Rilke murió a causa de una leucemia. Hay quien dice que la espina de una rosa facilitó una sepsis en su organismo, ya muy debilitado. No parece inapropiado para un poeta que la hermana muerte tenga forma de rosa.

“La muerte que le es propia”. No es de temer esa muerte, envés en donde el haz es la vida. Porque solemos olvidar que, sin muerte, tampoco habría vida.

Ante esa singularidad de la muerte, que lo es de la vida, la cifra del individuo colectivo carece de significado. Cada muerte, como cada vida, lo es de una en una. Y cada cual merece eso, “la muerte que le es propia”, la que realzará su vida desde la negación absoluta, desde la gran castración. O… desde la Vida. El propio Cheng, que no se confiesa creyente sino “adherente” crístico y taoísta, nos dice “¿Tendrá la muerte la última palabra? Esto es improbable”, recordándonos a San Pablo (1 Cor. 15,55).

En realidad, nacimos desde el deseo que nos convocó, sin que tengamos un porqué obvio, y moriremos sin un para qué evidente. El Misterio nos envuelve y constituye.

Pero precisamente, por la singularidad de cada vida, que es clausurada con la muerte, ésta ha de ser bien acompañada, bien sentida, asumida, propia, con la vida agradecida y perdonada por uno mismo. Quien pasa a ser algo, ese polvo estelar o ceniza de la que emergió, no dejará con la muerte de ser alguien, querido, dolido y que mantendrá un nombre para el recuerdo de otros mortales. De eso, del duelo con su ritual, se nos priva en nombre de la higiene anti-vírica. ¿A qué extremo de deshumanización hemos llegado?
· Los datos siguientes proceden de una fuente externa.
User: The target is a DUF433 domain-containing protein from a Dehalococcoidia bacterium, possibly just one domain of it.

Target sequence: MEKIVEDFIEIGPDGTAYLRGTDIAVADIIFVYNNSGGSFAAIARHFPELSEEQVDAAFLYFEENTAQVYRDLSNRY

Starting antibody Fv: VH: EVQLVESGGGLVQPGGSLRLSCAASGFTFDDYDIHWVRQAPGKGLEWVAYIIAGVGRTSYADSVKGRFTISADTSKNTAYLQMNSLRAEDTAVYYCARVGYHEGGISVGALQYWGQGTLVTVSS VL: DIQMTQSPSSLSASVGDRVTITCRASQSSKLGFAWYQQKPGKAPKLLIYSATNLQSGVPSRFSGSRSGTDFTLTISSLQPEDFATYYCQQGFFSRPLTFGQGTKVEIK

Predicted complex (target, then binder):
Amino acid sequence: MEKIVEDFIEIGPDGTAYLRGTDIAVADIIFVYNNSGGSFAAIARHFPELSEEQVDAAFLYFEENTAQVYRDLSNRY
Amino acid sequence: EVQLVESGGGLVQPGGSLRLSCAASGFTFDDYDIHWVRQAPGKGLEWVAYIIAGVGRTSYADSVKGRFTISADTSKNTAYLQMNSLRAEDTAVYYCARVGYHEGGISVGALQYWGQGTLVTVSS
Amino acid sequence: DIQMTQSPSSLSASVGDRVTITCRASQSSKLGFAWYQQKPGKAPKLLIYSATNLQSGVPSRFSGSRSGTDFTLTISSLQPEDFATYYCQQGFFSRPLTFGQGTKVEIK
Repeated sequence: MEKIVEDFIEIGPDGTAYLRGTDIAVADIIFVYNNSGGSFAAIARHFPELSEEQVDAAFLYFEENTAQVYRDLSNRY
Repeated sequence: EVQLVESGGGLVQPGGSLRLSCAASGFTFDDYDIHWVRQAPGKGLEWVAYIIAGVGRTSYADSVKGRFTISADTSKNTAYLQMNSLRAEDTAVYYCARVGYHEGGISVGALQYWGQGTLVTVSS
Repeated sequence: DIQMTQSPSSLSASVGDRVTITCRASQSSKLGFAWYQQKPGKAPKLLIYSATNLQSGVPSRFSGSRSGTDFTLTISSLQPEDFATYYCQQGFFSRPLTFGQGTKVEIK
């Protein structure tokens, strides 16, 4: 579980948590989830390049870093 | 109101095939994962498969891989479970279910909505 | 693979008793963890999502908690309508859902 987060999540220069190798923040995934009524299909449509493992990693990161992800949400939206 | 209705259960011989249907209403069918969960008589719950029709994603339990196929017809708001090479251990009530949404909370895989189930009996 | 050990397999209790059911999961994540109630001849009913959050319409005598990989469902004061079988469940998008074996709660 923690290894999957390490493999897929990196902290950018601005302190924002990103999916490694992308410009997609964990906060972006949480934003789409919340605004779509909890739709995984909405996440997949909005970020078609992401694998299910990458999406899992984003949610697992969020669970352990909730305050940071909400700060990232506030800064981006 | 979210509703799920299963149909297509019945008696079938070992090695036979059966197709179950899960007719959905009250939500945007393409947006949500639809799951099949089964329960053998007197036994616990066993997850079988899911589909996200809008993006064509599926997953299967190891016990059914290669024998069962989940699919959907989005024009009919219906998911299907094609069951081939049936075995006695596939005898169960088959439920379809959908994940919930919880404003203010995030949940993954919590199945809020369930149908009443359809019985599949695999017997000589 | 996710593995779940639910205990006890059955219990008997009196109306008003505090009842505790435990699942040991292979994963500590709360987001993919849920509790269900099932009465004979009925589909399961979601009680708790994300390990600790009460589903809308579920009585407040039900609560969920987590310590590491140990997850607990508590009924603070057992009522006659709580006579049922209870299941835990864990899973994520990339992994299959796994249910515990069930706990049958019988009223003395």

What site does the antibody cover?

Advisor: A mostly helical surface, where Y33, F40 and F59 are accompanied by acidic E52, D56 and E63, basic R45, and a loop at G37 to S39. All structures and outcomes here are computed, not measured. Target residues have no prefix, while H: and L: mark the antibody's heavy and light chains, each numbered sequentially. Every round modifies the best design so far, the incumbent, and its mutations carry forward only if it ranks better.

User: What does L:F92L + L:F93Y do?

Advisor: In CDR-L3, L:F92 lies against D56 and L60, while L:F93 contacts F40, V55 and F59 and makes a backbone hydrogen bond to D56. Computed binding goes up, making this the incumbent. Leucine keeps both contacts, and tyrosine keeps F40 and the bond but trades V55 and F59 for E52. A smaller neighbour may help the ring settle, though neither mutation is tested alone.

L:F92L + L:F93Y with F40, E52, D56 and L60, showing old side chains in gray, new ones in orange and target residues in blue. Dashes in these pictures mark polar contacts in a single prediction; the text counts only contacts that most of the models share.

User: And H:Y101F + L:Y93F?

Lo que suponemos que pasa en las UCIs en estos días con cada uno de los que vislumbran la otra orilla o la Nada, no es que vayan a tener una muerte propia, que sería un proceso, en el que la palabra fuera viático (religioso o ateo), en el que la mano, la cara, pudieran ser acariciadas, besadas. En el mejor de los casos… hay un “móvil” o una “Tablet”. A veces, un sacerdote unge la frente y consuela con viejas palabras de amor divino.

Cada una de esas muertes, impropias, pasan a ser elementos del conjunto “muertos”, un sumatorio irrespetuosamente mal calculado incluso. Un sumatorio que se nos muestra como mejora posible de una situación que jamás podrá ser colectiva sino solo singular. 

Quienes no hemos visto aun en la puerta a la hermana muerte que presenció Tagore, debemos resistirnos a esa anestesia inhumana que nos considera a todos elementos de un subconjunto. Una anestesia robustecida con mensajes pueriles que abarcan desde abstenernos de criticar al gobierno por su estupenda gestión de esta crisis a enriquecernos con la amplia gama de posibilidades que nos ofrece el confinamiento en casa, obviando que muchos no la tienen o que la perderán en muy poco tiempo, aunque sobrevivan. 

Es una anestesia inhumana, repugnante, que precede a la amnesia que sobrevendrá después en quienes no hayan, o hayamos, sido afectados por este horror secundario a tanta estupidez revestida del manto de Galileo.